The defendant answers as in other actions, and can defend for only part of the premises if clearly described, in which case the plaintiff gets judgment on the pleadings for the undefended part. A defendant who has held a tract in one body for six years or more, and who is sued for only part of it while holding as good a title to the whole, can defeat the action unless the plaintiff amends to include the entire tract. A defendant who wasn't in possession when the action was commenced can defeat the action by disclaiming any right to the premises in the answer. Neither party's death nor intermarriage abates the action, and the judgment declares whatever estate the plaintiff is entitled to, backed by one or more writs of possession that survive the death of either party and run in the name of the original parties regardless. The rule also covers mortgage foreclosure actions brought as real actions.
Frequently Asked Questions
What replaced the old writ of entry for recovering real estate in Maine?

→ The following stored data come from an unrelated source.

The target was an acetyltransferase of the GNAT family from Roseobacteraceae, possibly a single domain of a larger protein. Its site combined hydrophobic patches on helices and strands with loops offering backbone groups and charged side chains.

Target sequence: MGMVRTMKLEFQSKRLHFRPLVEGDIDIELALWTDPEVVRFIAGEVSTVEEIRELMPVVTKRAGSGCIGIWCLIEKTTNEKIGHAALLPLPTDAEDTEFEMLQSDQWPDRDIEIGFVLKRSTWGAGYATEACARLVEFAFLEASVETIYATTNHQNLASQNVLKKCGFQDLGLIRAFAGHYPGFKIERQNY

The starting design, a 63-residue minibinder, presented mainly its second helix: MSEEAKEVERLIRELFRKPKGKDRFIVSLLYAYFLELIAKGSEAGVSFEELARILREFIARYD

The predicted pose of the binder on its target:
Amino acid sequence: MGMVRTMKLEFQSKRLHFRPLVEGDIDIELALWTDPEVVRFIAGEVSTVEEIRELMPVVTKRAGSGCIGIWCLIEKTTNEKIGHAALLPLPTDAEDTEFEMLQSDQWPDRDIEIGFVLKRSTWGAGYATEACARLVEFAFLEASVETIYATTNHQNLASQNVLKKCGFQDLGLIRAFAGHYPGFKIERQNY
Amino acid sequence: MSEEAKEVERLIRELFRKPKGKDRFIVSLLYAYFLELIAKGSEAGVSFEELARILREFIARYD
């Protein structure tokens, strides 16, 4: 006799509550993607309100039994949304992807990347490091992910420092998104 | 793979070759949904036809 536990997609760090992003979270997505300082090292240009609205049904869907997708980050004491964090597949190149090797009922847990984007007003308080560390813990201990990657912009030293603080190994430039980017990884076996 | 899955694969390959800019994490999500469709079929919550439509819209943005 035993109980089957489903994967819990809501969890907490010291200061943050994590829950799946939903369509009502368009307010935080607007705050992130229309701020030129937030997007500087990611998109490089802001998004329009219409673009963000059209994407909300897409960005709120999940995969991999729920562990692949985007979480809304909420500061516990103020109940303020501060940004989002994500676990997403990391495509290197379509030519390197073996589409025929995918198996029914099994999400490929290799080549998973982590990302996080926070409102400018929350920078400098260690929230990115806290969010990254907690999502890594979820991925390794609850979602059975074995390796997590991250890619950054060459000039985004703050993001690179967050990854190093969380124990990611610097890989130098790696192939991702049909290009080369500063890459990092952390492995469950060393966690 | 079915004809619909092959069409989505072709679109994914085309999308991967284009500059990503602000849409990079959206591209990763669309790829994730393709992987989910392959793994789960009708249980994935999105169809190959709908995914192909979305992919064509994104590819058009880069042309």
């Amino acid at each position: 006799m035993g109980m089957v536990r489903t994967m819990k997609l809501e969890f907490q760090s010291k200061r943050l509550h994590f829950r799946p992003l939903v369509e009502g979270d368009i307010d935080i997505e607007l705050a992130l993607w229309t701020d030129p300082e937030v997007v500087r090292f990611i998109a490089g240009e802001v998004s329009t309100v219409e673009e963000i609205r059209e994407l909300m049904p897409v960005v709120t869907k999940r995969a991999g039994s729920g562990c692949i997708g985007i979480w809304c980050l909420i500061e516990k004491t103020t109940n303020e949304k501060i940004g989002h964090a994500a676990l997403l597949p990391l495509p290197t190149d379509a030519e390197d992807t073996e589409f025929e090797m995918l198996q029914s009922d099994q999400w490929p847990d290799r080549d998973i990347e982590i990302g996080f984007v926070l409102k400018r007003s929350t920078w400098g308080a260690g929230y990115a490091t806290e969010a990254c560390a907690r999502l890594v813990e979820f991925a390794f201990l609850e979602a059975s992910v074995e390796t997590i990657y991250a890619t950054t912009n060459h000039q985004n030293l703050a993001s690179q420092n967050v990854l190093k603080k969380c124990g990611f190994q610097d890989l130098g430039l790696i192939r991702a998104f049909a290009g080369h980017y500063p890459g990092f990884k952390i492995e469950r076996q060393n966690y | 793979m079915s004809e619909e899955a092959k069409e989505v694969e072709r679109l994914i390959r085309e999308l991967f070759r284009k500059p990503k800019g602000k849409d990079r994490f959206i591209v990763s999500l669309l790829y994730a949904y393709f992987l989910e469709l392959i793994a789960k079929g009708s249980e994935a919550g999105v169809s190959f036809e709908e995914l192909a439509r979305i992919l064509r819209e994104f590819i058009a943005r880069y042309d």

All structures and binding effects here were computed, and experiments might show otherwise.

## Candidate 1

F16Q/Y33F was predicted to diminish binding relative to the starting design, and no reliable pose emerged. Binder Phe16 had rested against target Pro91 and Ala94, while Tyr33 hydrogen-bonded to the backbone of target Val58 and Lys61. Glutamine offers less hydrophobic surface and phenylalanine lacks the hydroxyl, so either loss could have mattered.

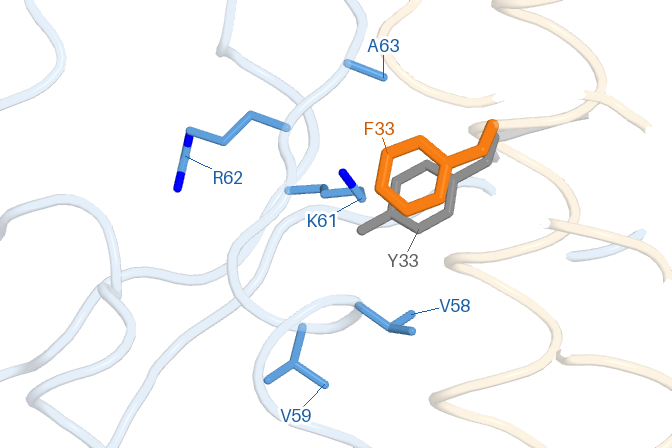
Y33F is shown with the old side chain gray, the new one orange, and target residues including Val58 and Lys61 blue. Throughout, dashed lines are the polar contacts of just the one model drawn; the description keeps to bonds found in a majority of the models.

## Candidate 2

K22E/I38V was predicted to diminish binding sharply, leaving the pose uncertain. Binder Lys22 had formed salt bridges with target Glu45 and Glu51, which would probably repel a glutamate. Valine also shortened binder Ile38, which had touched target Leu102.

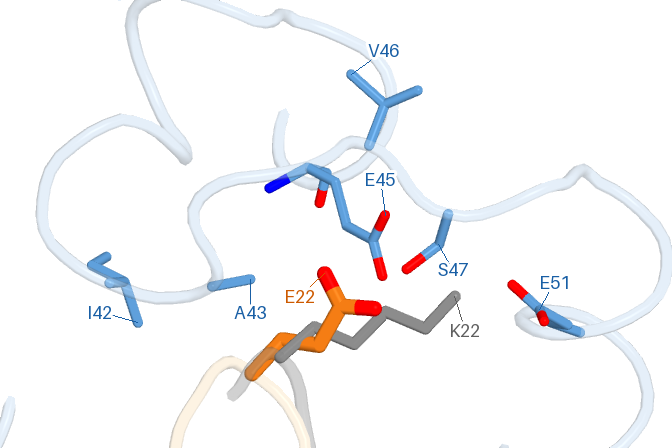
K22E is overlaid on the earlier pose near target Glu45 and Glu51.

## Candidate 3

An ordinary civil action, called a real action, commenced by complaint and service of summons under the standard civil rules as modified by Rule 80A.
Can a defendant defeat a real action by claiming long possession of the land?
Yes, if the defendant has held a tract lying in one body for 6 years or more before the action, is sued for only part of it, and has as good a title to the whole as to that part, proof of those facts defeats the action unless the plaintiff amends to include the entire tract.
Does a real action end if a party dies while it's pending?
No, no real action abates on account of either party's death or intermarriage; the court proceeds to try and determine it after any notice the court orders to interested persons.